Di atas telah diungkapkan bahwa pemerintah tidak akan berdiam diri saja dalam masalah hak-hak asasi manusia ini. Segala langkah dan upaya mengadakan perbaikan-perbaikan mengenai hal itu telah diambil walaupun dalam bats-batas tertentu, misalnya dengan adanya Komosi Nasional Hak-Hak Asasi Manusia (Komnas HAM). Memang komisi ini bukan alat pemerintah akan tetapi sebagai komisi menghimpun data dan peristiwa. Pemerintah dapat meminta bukti-bukti temuan Komnas HAM akan tetapi tidak ikut campur tangan. Pemerintah tidak akan ikut campur terhadap Komnas HAM.  Sebagai lembaga yang mandiri masyarakat mengharapkan agar Komnas HAM benar-benar menemukan identitasnya sebagai lembaga yang benar-benar bebas dari pengaruh luar, tidak ada pengaruh dari pihak mana pun juga. Masyarakat benar-benar mengharapkan lembaga ini menunjukkan kemandirian dirinya. Kehadiran lembaga ini mendapat perhatian dari berbagai kalangan yang berkaitan dengan hak asasi manusia seperti kalangan buruh, tani, mehasiswa, rakyat biasa, dan bahkan kalangan omnas dan orpol serta kalangan di dalam dan di luar negeri.

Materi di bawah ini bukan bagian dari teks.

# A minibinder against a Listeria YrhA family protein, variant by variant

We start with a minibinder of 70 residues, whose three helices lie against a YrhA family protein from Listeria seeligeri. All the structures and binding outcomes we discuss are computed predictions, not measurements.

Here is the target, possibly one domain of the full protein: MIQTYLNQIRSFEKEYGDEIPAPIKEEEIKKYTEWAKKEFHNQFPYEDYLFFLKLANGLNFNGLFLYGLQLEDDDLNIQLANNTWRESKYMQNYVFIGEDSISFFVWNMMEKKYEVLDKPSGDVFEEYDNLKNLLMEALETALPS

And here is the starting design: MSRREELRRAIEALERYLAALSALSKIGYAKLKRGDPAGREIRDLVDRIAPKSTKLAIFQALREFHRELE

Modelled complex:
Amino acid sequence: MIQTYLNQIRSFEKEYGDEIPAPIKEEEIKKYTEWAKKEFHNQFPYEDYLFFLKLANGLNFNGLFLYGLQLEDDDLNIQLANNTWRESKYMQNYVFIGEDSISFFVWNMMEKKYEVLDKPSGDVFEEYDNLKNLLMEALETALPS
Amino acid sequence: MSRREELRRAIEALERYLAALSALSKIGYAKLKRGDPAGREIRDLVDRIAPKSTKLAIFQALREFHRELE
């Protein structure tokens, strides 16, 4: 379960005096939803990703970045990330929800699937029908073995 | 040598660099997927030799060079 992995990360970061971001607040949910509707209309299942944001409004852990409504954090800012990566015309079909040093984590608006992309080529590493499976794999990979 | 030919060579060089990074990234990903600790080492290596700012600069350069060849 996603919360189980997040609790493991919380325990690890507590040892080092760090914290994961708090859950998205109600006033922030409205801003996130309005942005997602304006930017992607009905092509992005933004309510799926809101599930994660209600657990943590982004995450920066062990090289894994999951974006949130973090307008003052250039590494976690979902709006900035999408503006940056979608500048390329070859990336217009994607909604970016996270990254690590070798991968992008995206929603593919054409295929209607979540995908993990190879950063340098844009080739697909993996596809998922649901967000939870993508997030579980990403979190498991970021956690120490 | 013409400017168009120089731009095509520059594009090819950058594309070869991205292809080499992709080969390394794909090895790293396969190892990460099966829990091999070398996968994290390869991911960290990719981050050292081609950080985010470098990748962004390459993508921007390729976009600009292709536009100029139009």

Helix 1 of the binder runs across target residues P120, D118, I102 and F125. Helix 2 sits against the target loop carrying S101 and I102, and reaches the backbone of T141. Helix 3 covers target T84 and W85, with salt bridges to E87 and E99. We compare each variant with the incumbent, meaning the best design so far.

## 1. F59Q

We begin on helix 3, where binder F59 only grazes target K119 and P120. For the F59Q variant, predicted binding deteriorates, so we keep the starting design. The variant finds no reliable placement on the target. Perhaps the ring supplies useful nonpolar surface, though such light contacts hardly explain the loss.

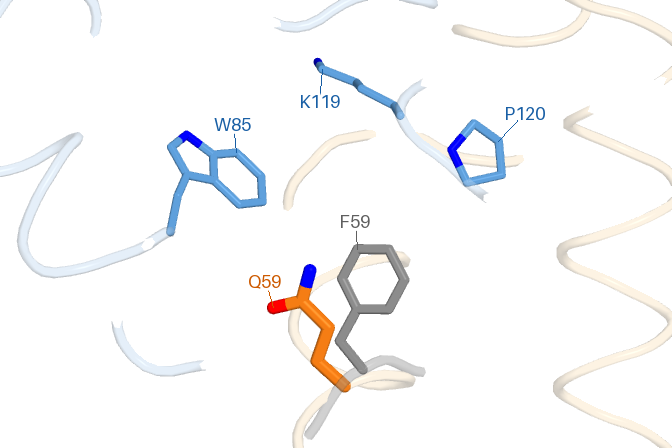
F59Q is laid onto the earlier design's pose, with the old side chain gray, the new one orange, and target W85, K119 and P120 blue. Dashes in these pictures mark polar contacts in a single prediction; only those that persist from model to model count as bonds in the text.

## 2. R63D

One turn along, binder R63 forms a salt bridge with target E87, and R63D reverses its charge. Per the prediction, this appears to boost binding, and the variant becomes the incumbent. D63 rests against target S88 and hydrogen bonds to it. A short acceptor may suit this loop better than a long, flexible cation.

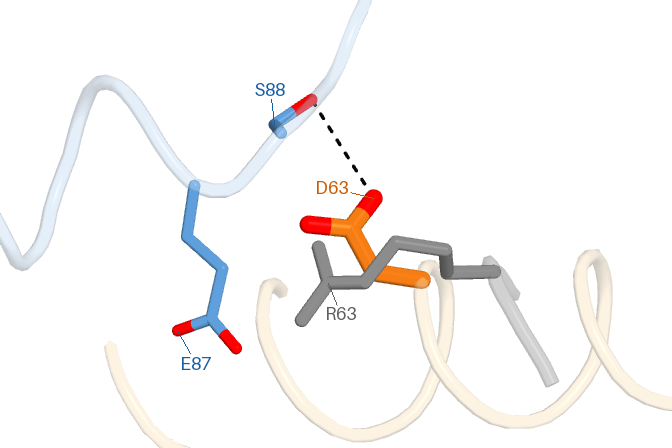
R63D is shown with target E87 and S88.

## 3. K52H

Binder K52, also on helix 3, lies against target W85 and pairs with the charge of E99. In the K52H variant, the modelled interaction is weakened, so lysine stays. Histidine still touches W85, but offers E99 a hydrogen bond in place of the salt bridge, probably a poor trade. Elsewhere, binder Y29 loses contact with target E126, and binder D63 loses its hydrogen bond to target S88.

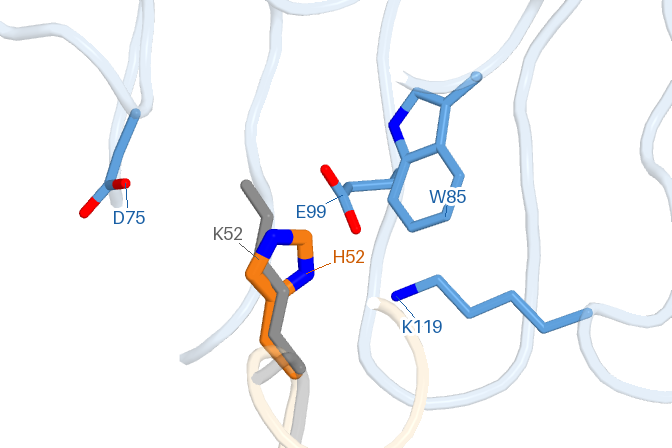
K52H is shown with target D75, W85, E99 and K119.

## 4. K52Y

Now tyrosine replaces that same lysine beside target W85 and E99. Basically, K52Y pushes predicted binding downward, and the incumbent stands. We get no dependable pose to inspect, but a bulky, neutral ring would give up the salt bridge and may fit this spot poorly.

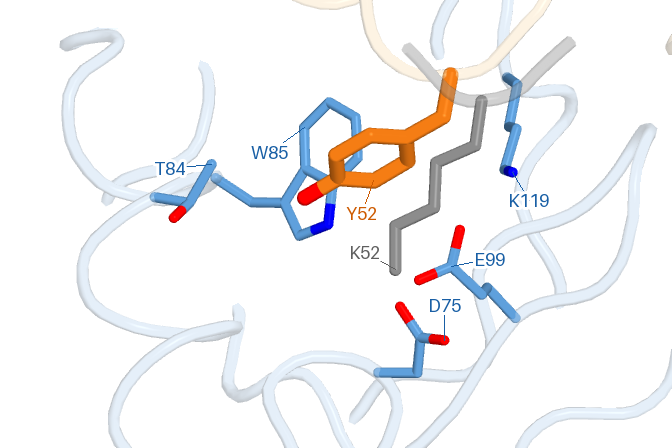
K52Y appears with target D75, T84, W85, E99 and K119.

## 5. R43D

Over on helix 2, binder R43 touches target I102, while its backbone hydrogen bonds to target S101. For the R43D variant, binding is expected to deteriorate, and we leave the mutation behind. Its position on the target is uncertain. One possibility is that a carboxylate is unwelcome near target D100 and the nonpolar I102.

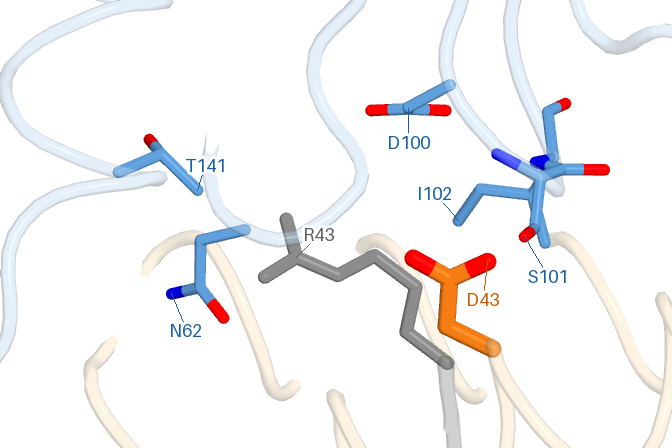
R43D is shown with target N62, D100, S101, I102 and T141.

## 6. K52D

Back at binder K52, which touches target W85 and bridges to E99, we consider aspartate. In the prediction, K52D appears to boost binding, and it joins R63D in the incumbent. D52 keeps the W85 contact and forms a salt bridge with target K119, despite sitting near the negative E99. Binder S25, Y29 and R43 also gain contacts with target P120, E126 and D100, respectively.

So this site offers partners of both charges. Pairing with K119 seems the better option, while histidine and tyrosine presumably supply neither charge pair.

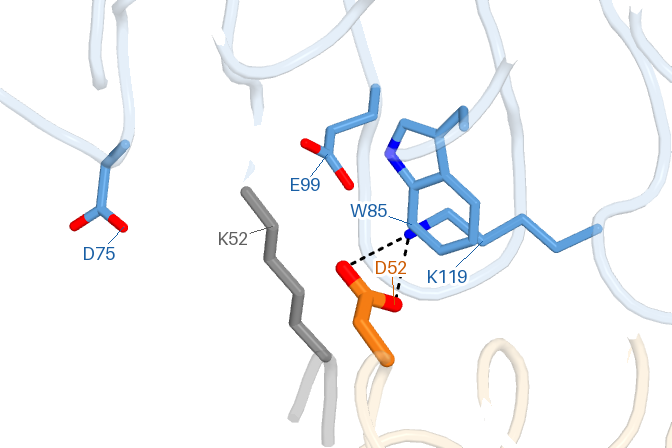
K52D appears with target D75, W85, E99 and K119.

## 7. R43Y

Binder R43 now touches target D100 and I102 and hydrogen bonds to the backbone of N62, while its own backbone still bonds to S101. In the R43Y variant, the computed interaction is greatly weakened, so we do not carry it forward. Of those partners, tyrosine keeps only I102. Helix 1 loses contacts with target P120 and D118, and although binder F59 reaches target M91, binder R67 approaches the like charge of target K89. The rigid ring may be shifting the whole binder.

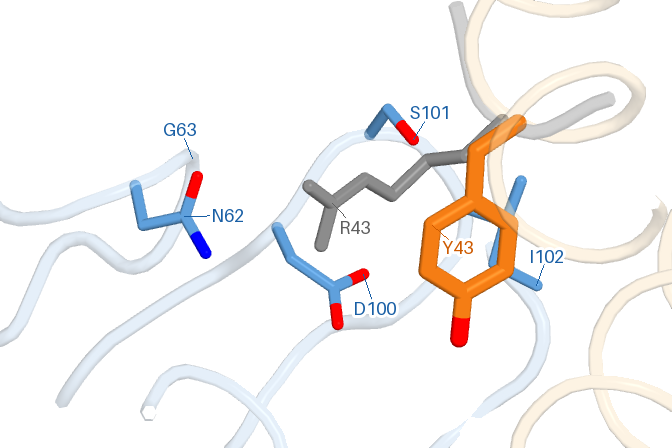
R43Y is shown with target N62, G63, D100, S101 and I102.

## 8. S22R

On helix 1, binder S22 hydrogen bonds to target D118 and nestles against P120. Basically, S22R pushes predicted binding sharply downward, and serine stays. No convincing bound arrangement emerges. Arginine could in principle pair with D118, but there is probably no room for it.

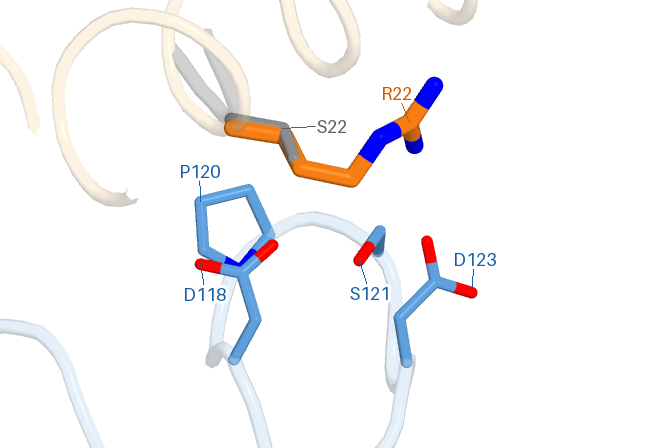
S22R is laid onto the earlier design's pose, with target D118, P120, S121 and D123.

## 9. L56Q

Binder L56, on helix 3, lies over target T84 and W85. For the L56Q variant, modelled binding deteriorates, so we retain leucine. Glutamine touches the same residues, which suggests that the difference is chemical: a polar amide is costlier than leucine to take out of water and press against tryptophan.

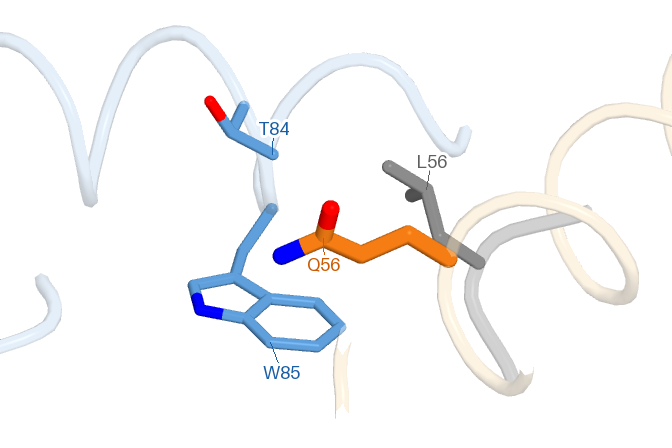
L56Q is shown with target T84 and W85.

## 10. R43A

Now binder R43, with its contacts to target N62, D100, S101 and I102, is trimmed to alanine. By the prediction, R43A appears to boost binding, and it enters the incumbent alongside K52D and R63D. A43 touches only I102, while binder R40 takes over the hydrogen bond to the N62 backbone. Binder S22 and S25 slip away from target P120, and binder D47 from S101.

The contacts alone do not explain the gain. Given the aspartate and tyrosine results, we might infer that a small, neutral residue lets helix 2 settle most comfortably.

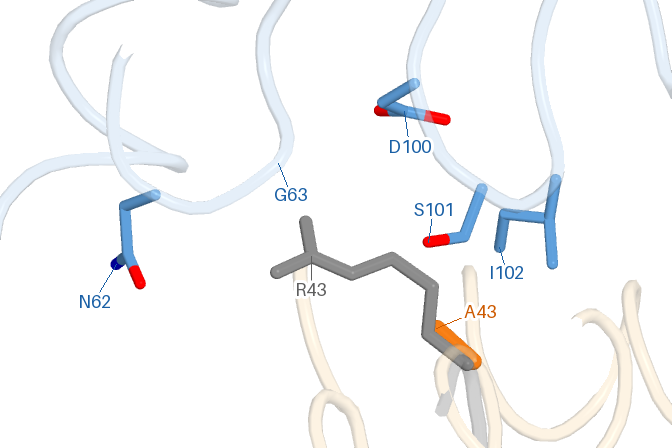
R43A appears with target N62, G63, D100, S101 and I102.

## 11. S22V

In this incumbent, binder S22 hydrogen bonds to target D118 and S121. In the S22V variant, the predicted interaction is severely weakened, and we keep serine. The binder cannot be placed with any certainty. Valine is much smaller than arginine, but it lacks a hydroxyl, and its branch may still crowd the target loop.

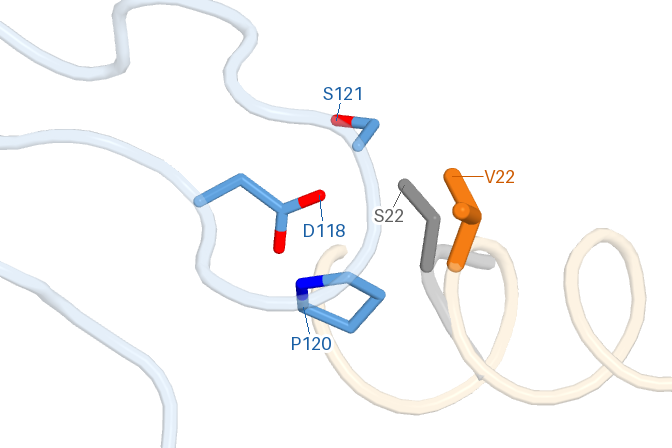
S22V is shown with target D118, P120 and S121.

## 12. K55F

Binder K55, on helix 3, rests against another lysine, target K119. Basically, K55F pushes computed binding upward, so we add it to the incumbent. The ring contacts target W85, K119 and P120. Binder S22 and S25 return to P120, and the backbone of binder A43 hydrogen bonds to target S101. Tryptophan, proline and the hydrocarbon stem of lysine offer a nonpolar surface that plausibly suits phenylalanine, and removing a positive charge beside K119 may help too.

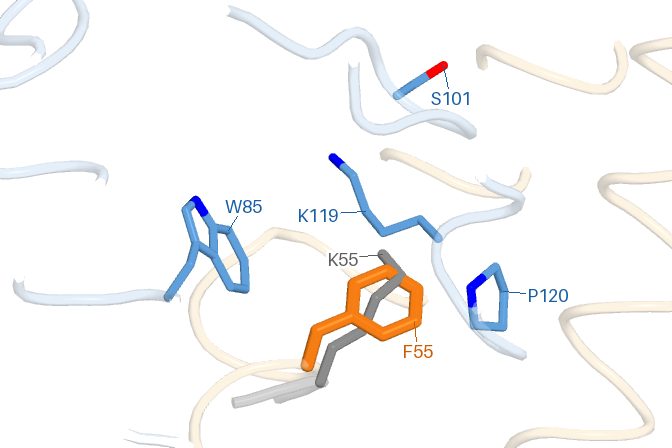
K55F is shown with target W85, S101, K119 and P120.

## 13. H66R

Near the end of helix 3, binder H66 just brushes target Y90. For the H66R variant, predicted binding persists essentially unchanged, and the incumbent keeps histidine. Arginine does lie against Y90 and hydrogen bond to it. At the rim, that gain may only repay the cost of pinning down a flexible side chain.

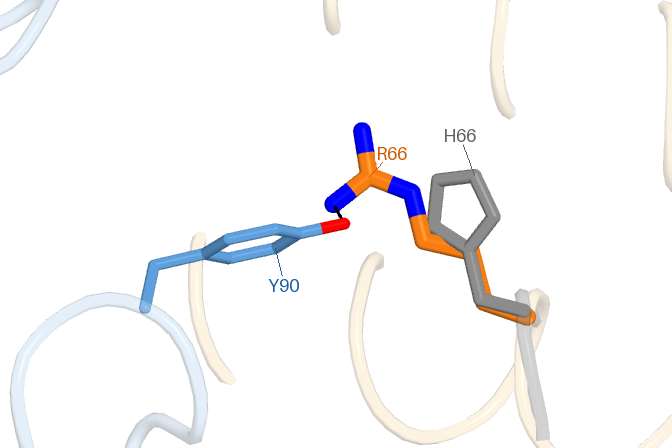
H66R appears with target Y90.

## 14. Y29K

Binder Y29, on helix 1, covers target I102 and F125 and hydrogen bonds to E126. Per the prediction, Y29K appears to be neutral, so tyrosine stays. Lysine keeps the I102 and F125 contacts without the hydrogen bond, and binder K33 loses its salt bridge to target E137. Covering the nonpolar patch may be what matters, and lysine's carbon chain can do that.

Masalah dan pemecahan masalah hak asasi manusia di Indonesia tampaknya masih rumit dan kompleks sebagai akibat warisan penjajahan. Walaupun secara yuridis formal Indonesia telah mencantumkan hak asasi manusia dalam Undang-Undang Dasar 1945, namun dalam pelaksanaannya hak-hak tersebut masih belum dimiliki oleh seluruh warga negara secara merata. Diperlukan penjabaran rinci, dalam suatu perundangan agar rakyat dapat memiliki hak-haknya. Kemauan politik pemerintah dan dukungan kekuatan-kekuatan atau kelompok-kelompok sosial politik yang ada akan memudahkan rakyat memiliki hak-haknya.
Pada akhirnya pelaksanaan hak-hak asasi manusia di Indonesia, baik masalah pemecahannya yang harus diperhatikan adalah bahwa di samping hak-hak asasi, terdapat juga kewjiban-kewajiban asasi. Hak-hak asasi manusia dilaksanakan selaras dengan pemenuhan kewajibannya sebagai warga negara terhadap masyarakat, bangsa dan negara.

 
DAFTAR PUSTAKA


Widjaja. 2000, Penerapan Nilai-Nilai Pancasila dan Hak Asasi Manusia di Indonesia, Penerbit PT Rinerka Cipta, Jakarta.
Setiardja, A. Gunawan. 1993, Hak-hak Asasi Manusia Berdasarkan Ideologi Pancasila, Cetakan ke-1, Penerbit  Kanisius, Jakarta.